*AIM OF THE TASK*
The records must be retyped exactly, with no pictures included.

*MATERIAL SHOWN*
Start of Block

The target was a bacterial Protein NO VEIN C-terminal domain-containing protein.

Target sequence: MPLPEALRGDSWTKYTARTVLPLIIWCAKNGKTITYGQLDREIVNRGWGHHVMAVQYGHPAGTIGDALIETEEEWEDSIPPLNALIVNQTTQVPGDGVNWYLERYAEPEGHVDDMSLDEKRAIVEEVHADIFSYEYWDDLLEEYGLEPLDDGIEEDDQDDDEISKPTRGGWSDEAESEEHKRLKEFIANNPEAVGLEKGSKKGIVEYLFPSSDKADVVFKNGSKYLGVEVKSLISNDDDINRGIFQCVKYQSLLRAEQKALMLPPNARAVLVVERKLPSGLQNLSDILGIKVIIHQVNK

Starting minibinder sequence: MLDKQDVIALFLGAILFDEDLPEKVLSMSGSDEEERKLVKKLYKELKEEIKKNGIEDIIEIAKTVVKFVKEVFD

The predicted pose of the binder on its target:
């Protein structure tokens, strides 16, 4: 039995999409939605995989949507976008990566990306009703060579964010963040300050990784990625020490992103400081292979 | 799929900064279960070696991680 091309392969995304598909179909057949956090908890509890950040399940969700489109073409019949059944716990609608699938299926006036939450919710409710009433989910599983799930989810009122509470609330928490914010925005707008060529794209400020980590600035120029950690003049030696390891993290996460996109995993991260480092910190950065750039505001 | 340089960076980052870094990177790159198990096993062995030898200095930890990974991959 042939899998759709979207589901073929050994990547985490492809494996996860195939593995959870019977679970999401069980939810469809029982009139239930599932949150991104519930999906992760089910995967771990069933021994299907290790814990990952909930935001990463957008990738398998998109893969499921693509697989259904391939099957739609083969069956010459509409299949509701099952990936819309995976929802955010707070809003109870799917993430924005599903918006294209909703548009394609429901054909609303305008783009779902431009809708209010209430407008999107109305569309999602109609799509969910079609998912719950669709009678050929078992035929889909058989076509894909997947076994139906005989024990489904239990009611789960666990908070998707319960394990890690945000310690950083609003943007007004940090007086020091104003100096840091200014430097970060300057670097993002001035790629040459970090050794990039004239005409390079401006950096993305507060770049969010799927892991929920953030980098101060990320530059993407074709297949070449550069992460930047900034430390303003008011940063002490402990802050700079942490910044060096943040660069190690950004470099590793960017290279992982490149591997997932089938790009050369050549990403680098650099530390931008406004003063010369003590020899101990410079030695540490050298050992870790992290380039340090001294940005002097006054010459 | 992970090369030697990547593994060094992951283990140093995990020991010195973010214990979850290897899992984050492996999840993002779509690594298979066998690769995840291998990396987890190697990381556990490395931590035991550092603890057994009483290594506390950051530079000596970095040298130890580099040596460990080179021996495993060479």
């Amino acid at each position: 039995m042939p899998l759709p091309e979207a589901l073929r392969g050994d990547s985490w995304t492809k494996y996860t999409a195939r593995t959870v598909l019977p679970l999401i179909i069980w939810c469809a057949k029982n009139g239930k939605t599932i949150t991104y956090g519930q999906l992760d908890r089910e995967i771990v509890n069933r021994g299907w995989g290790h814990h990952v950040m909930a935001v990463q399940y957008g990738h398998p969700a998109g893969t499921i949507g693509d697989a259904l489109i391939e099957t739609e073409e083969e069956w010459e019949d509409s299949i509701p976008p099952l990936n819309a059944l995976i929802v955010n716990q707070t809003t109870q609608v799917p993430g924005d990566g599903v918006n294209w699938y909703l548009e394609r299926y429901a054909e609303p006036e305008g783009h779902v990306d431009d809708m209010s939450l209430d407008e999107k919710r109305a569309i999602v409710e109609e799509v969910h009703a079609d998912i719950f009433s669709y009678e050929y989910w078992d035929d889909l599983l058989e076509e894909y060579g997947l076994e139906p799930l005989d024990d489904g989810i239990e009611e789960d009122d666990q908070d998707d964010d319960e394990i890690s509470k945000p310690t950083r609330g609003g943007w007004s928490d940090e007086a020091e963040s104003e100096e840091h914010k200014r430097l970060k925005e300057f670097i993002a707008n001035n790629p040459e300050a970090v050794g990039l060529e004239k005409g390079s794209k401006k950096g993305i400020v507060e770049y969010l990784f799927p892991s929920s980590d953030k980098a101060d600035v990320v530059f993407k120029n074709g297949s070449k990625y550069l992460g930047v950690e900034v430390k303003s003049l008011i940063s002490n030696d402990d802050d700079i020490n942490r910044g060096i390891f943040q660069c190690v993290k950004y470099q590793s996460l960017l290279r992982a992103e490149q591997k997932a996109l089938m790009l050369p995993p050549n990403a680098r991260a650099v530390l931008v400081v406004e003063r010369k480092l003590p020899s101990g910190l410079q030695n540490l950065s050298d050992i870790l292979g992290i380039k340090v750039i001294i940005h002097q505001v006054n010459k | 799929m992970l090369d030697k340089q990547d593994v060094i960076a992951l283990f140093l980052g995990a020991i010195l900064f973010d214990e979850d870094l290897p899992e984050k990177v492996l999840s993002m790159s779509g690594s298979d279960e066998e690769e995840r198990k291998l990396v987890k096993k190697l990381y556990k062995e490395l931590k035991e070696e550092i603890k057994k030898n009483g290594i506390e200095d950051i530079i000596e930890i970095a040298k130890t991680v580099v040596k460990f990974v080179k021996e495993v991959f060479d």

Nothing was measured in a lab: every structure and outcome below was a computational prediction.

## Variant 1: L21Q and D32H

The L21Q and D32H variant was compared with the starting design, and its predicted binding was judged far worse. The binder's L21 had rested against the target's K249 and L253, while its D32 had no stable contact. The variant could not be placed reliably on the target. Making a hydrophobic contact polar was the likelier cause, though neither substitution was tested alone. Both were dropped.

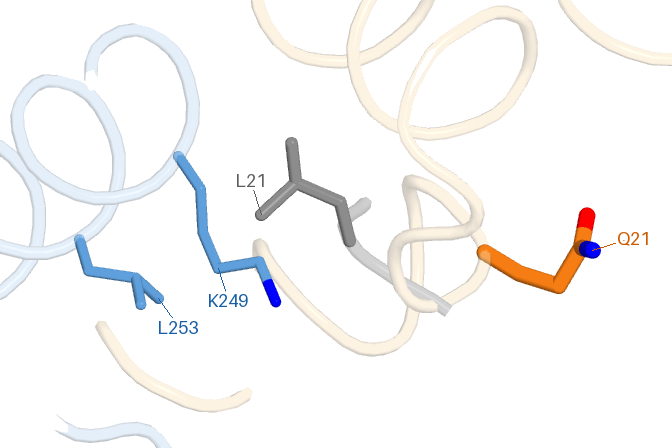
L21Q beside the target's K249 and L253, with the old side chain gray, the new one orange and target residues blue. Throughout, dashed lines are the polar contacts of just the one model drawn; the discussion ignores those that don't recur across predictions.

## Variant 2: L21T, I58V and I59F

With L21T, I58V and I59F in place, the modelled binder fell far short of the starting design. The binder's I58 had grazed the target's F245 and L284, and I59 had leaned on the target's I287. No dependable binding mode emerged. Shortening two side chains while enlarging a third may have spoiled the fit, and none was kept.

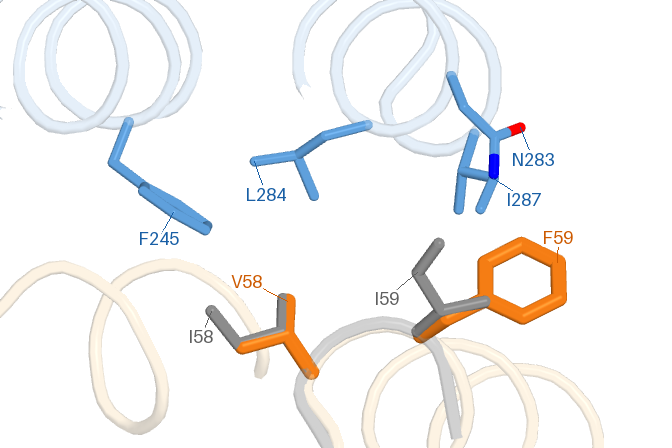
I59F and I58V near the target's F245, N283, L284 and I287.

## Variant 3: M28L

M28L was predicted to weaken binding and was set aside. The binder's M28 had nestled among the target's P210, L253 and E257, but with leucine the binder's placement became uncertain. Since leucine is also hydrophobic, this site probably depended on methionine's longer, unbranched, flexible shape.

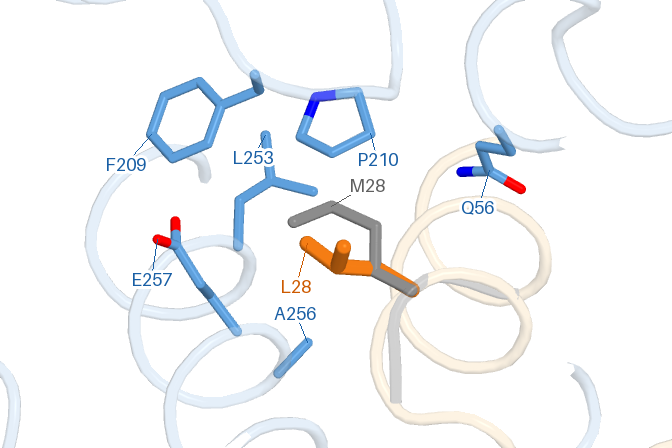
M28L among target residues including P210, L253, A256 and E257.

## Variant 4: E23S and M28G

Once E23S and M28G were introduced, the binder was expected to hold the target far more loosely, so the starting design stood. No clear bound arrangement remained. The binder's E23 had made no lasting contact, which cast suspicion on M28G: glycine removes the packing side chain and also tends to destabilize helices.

End of Block

*EXERCISE RESULT*
The target was a bacterial Protein NO VEIN C-terminal domain-containing protein.

Target sequence: MPLPEALRGDSWTKYTARTVLPLIIWCAKNGKTITYGQLDREIVNRGWGHHVMAVQYGHPAGTIGDALIETEEEWEDSIPPLNALIVNQTTQVPGDGVNWYLERYAEPEGHVDDMSLDEKRAIVEEVHADIFSYEYWDDLLEEYGLEPLDDGIEEDDQDDDEISKPTRGGWSDEAESEEHKRLKEFIANNPEAVGLEKGSKKGIVEYLFPSSDKADVVFKNGSKYLGVEVKSLISNDDDINRGIFQCVKYQSLLRAEQKALMLPPNARAVLVVERKLPSGLQNLSDILGIKVIIHQVNK

Starting minibinder sequence: MLDKQDVIALFLGAILFDEDLPEKVLSMSGSDEEERKLVKKLYKELKEEIKKNGIEDIIEIAKTVVKFVKEVFD

The predicted pose of the binder on its target:
């Protein structure tokens, strides 16, 4: 039995999409939605995989949507976008990566990306009703060579964010963040300050990784990625020490992103400081292979 | 799929900064279960070696991680 091309392969995304598909179909057949956090908890509890950040399940969700489109073409019949059944716990609608699938299926006036939450919710409710009433989910599983799930989810009122509470609330928490914010925005707008060529794209400020980590600035120029950690003049030696390891993290996460996109995993991260480092910190950065750039505001 | 340089960076980052870094990177790159198990096993062995030898200095930890990974991959 042939899998759709979207589901073929050994990547985490492809494996996860195939593995959870019977679970999401069980939810469809029982009139239930599932949150991104519930999906992760089910995967771990069933021994299907290790814990990952909930935001990463957008990738398998998109893969499921693509697989259904391939099957739609083969069956010459509409299949509701099952990936819309995976929802955010707070809003109870799917993430924005599903918006294209909703548009394609429901054909609303305008783009779902431009809708209010209430407008999107109305569309999602109609799509969910079609998912719950669709009678050929078992035929889909058989076509894909997947076994139906005989024990489904239990009611789960666990908070998707319960394990890690945000310690950083609003943007007004940090007086020091104003100096840091200014430097970060300057670097993002001035790629040459970090050794990039004239005409390079401006950096993305507060770049969010799927892991929920953030980098101060990320530059993407074709297949070449550069992460930047900034430390303003008011940063002490402990802050700079942490910044060096943040660069190690950004470099590793960017290279992982490149591997997932089938790009050369050549990403680098650099530390931008406004003063010369003590020899101990410079030695540490050298050992870790992290380039340090001294940005002097006054010459 | 992970090369030697990547593994060094992951283990140093995990020991010195973010214990979850290897899992984050492996999840993002779509690594298979066998690769995840291998990396987890190697990381556990490395931590035991550092603890057994009483290594506390950051530079000596970095040298130890580099040596460990080179021996495993060479």
């Amino acid at each position: 039995m042939p899998l759709p091309e979207a589901l073929r392969g050994d990547s985490w995304t492809k494996y996860t999409a195939r593995t959870v598909l019977p679970l999401i179909i069980w939810c469809a057949k029982n009139g239930k939605t599932i949150t991104y956090g519930q999906l992760d908890r089910e995967i771990v509890n069933r021994g299907w995989g290790h814990h990952v950040m909930a935001v990463q399940y957008g990738h398998p969700a998109g893969t499921i949507g693509d697989a259904l489109i391939e099957t739609e073409e083969e069956w010459e019949d509409s299949i509701p976008p099952l990936n819309a059944l995976i929802v955010n716990q707070t809003t109870q609608v799917p993430g924005d990566g599903v918006n294209w699938y909703l548009e394609r299926y429901a054909e609303p006036e305008g783009h779902v990306d431009d809708m209010s939450l209430d407008e999107k919710r109305a569309i999602v409710e109609e799509v969910h009703a079609d998912i719950f009433s669709y009678e050929y989910w078992d035929d889909l599983l058989e076509e894909y060579g997947l076994e139906p799930l005989d024990d489904g989810i239990e009611e789960d009122d666990q908070d998707d964010d319960e394990i890690s509470k945000p310690t950083r609330g609003g943007w007004s928490d940090e007086a020091e963040s104003e100096e840091h914010k200014r430097l970060k925005e300057f670097i993002a707008n001035n790629p040459e300050a970090v050794g990039l060529e004239k005409g390079s794209k401006k950096g993305i400020v507060e770049y969010l990784f799927p892991s929920s980590d953030k980098a101060d600035v990320v530059f993407k120029n074709g297949s070449k990625y550069l992460g930047v950690e900034v430390k303003s003049l008011i940063s002490n030696d402990d802050d700079i020490n942490r910044g060096i390891f943040q660069c190690v993290k950004y470099q590793s996460l960017l290279r992982a992103e490149q591997k997932a996109l089938m790009l050369p995993p050549n990403a680098r991260a650099v530390l931008v400081v406004e003063r010369k480092l003590p020899s101990g910190l410079q030695n540490l950065s050298d050992i870790l292979g992290i380039k340090v750039i001294i940005h002097q505001v006054n010459k | 799929m992970l090369d030697k340089q990547d593994v060094i960076a992951l283990f140093l980052g995990a020991i010195l900064f973010d214990e979850d870094l290897p899992e984050k990177v492996l999840s993002m790159s779509g690594s298979d279960e066998e690769e995840r198990k291998l990396v987890k096993k190697l990381y556990k062995e490395l931590k035991e070696e550092i603890k057994k030898n009483g290594i506390e200095d950051i530079i000596e930890i970095a040298k130890t991680v580099v040596k460990f990974v080179k021996e495993v991959f060479d």

Nothing was measured in a lab: every structure and outcome below was a computational prediction.

## Variant 1: L21Q and D32H

The L21Q and D32H variant was compared with the starting design, and its predicted binding was judged far worse. The binder's L21 had rested against the target's K249 and L253, while its D32 had no stable contact. The variant could not be placed reliably on the target. Making a hydrophobic contact polar was the likelier cause, though neither substitution was tested alone. Both were dropped.

L21Q beside the target's K249 and L253, with the old side chain gray, the new one orange and target residues blue. Throughout, dashed lines are the polar contacts of just the one model drawn; the discussion ignores those that don't recur across predictions.

## Variant 2: L21T, I58V and I59F

With L21T, I58V and I59F in place, the modelled binder fell far short of the starting design. The binder's I58 had grazed the target's F245 and L284, and I59 had leaned on the target's I287. No dependable binding mode emerged. Shortening two side chains while enlarging a third may have spoiled the fit, and none was kept.

I59F and I58V near the target's F245, N283, L284 and I287.

## Variant 3: M28L

M28L was predicted to weaken binding and was set aside. The binder's M28 had nestled among the target's P210, L253 and E257, but with leucine the binder's placement became uncertain. Since leucine is also hydrophobic, this site probably depended on methionine's longer, unbranched, flexible shape.

M28L among target residues including P210, L253, A256 and E257.

## Variant 4: E23S and M28G

Once E23S and M28G were introduced, the binder was expected to hold the target far more loosely, so the starting design stood. No clear bound arrangement remained. The binder's E23 had made no lasting contact, which cast suspicion on M28G: glycine removes the packing side chain and also tends to destabilize helices.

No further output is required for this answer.